Assuming the background is constant, as it is in wine competitions, can people taste objectively?
The experts turn out to be not able to do many of the things they claim. We took three or four people who have written books on Champagne, who all claim that the proportion of white to red grapes will change the expression of Champagnes, yet who under blind tasting conditions couldn’t correctly identify the difference at all. And yet my student is going through the wine exams and she spends every day of the week training, so there has to be something there.

We can identify the foods that we eat, so doesn’t it make sense we can identify wine as well?
We do have the physiological capacity to detect sweet, sour and umami and discriminate between a billion different odours, so we are better than most machines could ever hope to achieve. As soon as you start putting things together, you have multiple tastes and aromas, and that’s where things start to break down. The taste buds don’t operate independently. If you had salt to your tonic water it becomes sweeter. A fruity aroma may add perceived sweetness to a drink.

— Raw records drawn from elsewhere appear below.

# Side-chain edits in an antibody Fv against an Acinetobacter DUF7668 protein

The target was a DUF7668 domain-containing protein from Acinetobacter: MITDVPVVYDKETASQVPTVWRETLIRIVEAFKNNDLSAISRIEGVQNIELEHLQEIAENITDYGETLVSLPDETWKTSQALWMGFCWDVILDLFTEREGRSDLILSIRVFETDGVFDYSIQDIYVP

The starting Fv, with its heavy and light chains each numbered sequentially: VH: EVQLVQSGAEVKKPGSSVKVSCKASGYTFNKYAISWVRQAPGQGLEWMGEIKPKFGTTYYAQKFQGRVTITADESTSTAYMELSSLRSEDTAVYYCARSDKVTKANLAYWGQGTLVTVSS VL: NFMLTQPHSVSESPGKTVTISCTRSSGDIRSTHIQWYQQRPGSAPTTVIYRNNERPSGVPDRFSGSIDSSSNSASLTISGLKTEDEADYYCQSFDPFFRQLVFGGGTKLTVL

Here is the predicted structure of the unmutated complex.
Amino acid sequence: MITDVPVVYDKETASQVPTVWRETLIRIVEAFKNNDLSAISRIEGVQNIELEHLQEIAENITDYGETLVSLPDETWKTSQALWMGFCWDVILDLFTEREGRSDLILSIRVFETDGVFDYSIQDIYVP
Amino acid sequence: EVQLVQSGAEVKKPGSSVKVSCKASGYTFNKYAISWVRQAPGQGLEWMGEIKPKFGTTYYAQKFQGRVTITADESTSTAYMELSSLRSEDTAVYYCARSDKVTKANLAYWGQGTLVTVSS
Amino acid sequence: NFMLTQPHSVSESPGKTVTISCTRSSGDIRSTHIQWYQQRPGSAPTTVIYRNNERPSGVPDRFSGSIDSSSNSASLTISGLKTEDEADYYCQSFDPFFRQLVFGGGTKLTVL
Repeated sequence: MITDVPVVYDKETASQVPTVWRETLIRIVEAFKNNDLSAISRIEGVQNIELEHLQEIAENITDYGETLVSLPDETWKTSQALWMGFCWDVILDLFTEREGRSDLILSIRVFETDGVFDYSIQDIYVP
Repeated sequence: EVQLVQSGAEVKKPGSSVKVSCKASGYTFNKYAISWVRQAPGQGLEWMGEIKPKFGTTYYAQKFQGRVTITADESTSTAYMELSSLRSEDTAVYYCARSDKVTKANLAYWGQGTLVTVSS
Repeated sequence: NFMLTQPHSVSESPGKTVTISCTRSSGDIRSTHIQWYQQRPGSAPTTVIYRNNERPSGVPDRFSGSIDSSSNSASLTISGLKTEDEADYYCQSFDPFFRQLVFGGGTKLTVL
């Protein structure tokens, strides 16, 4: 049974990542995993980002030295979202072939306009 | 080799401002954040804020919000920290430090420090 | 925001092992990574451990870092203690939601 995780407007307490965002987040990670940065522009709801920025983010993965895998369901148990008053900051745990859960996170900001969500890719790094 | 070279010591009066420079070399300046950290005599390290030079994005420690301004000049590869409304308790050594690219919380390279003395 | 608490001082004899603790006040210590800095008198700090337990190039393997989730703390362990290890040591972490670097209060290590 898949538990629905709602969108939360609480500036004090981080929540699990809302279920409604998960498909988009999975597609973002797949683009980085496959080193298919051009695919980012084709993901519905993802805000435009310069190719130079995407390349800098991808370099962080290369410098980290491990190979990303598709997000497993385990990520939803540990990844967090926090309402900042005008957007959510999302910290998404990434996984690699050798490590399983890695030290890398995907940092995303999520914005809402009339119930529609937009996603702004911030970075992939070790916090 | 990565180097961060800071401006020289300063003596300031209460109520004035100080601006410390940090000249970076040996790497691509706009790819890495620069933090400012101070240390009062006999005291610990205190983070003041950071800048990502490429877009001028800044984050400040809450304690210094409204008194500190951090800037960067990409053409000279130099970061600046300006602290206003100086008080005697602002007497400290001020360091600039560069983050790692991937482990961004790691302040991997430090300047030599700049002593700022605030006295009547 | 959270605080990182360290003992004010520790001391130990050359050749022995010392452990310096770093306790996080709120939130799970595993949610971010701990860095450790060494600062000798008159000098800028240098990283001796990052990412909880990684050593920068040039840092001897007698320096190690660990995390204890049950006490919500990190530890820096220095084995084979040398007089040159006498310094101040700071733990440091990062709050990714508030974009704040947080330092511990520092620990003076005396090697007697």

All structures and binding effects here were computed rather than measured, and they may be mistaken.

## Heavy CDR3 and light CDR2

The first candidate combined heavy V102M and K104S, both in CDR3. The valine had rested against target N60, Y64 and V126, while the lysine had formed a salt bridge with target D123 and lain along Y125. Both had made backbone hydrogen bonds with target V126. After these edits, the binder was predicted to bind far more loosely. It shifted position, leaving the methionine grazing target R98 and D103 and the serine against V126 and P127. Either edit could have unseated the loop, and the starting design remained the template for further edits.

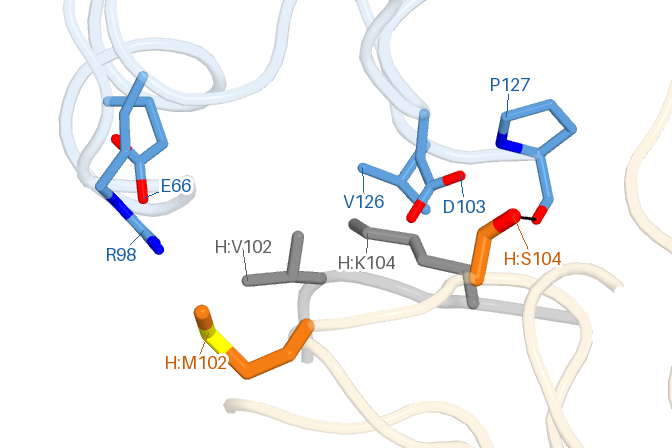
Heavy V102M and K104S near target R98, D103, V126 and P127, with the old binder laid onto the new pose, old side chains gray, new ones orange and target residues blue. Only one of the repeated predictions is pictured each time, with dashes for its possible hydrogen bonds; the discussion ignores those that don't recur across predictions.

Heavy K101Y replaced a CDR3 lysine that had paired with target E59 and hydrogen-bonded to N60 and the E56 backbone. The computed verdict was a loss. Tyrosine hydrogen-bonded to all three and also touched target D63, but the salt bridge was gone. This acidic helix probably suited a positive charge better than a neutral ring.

One of the disconnects I see is in writing about wine. You sometimes get a wine expert giving a 1,000 word description of a wine, whereas when you give people odour mixtures in a laboratory – with no more than six different aromas, each one of which the experts can identify in isolation – as soon as they’re mixed together, the expert can pick out no more than two or three. Perhaps the odour mixtures that the scientists test with are somehow importantly different from what assaults the senses on tasting a well-structured wine. It’s a case of more research needed.

What has been the taste discovery that has surprised you the most?
It was when we played the sounds of the sea and made seafood taste better. This was in 2006 at a conference in Oxford with Heston Blumenthal. We never thought it would work, but it was the first time that showed that ambient sounds can change what you taste. Now, ten years later, people say of course, it’s obvious. The thing that was also surprising at the time is sonic seasoning where music can change the taste.

You’re appearing at the MUST conference in June. Will you take the occasion to test some theories on the audience?
I hope so. I tend to be a bit last minute in the planning, but given the chance, I always will when I can.

Professor Charles Spence is a keynote speaker at the MUST – Fermenting Ideas summit, which takes place from 20 to 22 June 2018 in Portugal.